When were X-rays first detected in space?

    X-rays were first detected in 1949, when rockets carrying radiation detectors emerged from the Earth's atmosphere and detected X-rays from the Sun's outer atmosphere, the corona, which is at several million degrees in temperature.

The Sun was one of the first celestial objects to be seen emitting x-rays

How are X-rays produced in space?

    As explained above, hot matter at a temperature greater than a million degrees is a strong source of X-ray radiation. Very hot material like this is usually found in the regions of strong gravitational field near a neutron star or a black hole.

Where are regions of such hot matter found?

    Regions of hot matter are most usually found in the discs accretion discs which form around bodies such as neutron stars, Black Holes and Quasars, or in the hot balls of gas around clusters of galaxies. More information about black holes and quasars can be found on the Black Holes and Quasars page, and about the telescope XMM will use to look at them on the mirrors page.



THE HISTORY OF X-RAY ASTRONOMY

Below is a list of previous X-ray satellites, together with a brief description of each mission:

Uhuru was launched by NASA in the early 1970's, and carried a simple x-ray detector similar to a Geiger counter together with an optical monitor to identify sources.
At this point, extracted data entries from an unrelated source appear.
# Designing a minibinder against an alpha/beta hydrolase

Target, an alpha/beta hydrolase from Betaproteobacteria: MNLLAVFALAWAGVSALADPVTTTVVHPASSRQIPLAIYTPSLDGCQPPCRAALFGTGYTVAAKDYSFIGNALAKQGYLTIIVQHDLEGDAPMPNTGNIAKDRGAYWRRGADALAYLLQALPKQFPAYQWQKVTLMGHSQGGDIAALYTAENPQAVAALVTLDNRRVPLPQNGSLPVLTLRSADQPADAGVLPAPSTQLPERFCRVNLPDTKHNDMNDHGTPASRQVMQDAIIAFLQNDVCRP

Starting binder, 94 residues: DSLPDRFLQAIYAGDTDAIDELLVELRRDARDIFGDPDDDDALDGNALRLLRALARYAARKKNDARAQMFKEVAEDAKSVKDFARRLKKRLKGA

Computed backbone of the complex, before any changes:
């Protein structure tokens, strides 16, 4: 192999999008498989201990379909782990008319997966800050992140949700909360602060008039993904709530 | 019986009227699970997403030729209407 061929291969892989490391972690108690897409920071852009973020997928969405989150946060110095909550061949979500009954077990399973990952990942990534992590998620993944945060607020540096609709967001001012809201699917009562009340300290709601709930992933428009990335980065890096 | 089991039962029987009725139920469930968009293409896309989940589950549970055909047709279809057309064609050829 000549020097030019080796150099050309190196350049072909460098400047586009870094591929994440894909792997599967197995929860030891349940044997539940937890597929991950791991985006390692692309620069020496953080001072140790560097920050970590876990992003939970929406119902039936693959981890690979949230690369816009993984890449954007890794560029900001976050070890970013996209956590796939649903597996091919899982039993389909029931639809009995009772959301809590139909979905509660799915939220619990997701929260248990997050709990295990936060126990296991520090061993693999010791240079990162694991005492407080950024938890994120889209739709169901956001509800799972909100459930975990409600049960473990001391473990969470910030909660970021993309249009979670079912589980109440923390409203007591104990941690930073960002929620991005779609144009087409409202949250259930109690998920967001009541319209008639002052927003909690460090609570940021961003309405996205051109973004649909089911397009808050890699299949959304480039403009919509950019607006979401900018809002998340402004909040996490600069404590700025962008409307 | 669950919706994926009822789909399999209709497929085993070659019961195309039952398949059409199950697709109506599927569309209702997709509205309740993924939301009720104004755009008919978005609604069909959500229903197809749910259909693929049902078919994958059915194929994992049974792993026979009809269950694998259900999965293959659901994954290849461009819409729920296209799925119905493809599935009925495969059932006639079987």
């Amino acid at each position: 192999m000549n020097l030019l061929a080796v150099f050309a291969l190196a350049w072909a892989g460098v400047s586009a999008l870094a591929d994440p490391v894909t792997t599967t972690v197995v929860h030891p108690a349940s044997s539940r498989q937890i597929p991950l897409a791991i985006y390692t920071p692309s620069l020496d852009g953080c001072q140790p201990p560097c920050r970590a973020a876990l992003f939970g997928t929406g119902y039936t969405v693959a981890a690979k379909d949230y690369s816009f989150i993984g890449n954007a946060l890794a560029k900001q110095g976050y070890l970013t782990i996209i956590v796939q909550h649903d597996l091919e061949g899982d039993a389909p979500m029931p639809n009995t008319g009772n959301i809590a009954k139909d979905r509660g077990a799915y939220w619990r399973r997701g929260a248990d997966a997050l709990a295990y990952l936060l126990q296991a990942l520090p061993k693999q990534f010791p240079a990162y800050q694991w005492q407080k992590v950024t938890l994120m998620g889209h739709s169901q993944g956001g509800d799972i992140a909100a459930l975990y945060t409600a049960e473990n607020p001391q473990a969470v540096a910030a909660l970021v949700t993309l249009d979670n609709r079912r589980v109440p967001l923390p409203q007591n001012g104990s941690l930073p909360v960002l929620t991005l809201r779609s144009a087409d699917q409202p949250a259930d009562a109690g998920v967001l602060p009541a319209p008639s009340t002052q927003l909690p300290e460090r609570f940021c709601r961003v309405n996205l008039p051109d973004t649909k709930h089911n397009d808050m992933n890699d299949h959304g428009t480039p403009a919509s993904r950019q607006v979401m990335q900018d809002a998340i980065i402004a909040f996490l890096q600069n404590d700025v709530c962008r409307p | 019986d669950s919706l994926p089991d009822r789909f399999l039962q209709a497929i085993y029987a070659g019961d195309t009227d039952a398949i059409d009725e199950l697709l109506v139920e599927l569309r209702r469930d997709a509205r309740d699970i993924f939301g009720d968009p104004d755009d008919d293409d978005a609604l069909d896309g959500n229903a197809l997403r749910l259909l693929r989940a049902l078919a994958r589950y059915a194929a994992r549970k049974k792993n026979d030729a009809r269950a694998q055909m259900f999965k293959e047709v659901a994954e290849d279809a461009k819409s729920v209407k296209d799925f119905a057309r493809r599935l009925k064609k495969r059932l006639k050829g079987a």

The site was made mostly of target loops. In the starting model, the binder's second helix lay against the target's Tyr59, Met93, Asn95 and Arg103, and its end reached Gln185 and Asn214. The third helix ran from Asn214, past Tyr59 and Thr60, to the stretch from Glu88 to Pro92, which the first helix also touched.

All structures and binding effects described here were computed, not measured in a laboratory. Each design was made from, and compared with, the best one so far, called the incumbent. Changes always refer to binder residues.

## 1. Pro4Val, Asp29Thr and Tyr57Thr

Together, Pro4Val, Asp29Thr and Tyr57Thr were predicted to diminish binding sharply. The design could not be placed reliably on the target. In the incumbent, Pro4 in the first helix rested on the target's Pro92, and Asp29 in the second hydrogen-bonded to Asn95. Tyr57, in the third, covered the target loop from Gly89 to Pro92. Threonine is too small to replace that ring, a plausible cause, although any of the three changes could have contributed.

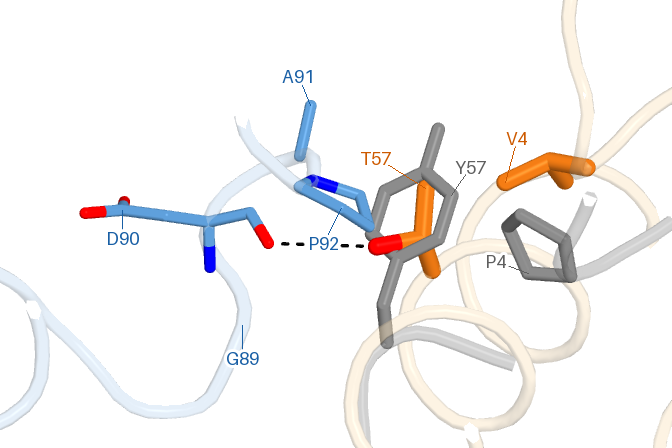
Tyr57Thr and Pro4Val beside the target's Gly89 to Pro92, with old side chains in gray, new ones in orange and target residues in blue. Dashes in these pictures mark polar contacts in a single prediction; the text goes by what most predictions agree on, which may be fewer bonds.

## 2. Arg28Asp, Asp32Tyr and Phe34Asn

The mission returned evidence of Black Holes and Neutron Stars.

   

Ariel 5 was the fifth of the series of UK/US collaborative satellites. It was launched in 1975 and carried a sophisticated payload of X-ray instruments. It showed that galaxy clusters contain a huge ball of hot gas, investigated transient X-ray sources and carried out an improved sky survey.

   

Einstein, launched in 1978 by NASA, was the first large x-ray telescope to use mirrors. It returned images of shock waves from exploded stars and regions of hot gas in galaxies and galaxy clusters. Einstein also accurately located over 7000 X-Ray sources.

   

ROSAT was launched in 1990 by Germany, the UK and the USA, and carried an even larger telescope than Einstein. The mission increased the number of known X-ray sources to over 60,000 and became important in the study of hot gas present in the upper atmosphere of stars.

   

ASCA is the Advanced Satellite for Cosmology and Astrophysics and was the result of a collaboration between Japan and the US. Launched in 1993, it was designed to study the distribution of X-rays with energy.

   

RXTE is the Rossi X-ray Timing Explorer and was launched by NASA in 1995. It does not include X-ray focusing mirrors, but was designed instead to study the variation with time of the emission from X-ray sources.

   

BeppoSAX is a Dutch-Italian collaboration and was launched in 1996. It was designed to study a wide range of X-ray energies from 0.1 to 300 keV and is used to monitor the X-ray afterglow of Gamma Ray Bursts.

   

Chandra was launched in 1999 by NASA and contains four sets of nested mirrors. It will detect sources further away and in greater detail using highly polished mirrors. The mirrors are so smooth that if the surface of the Earth were as smooth as Chandra's mirrors, the largest mountain would only be 2 m tall!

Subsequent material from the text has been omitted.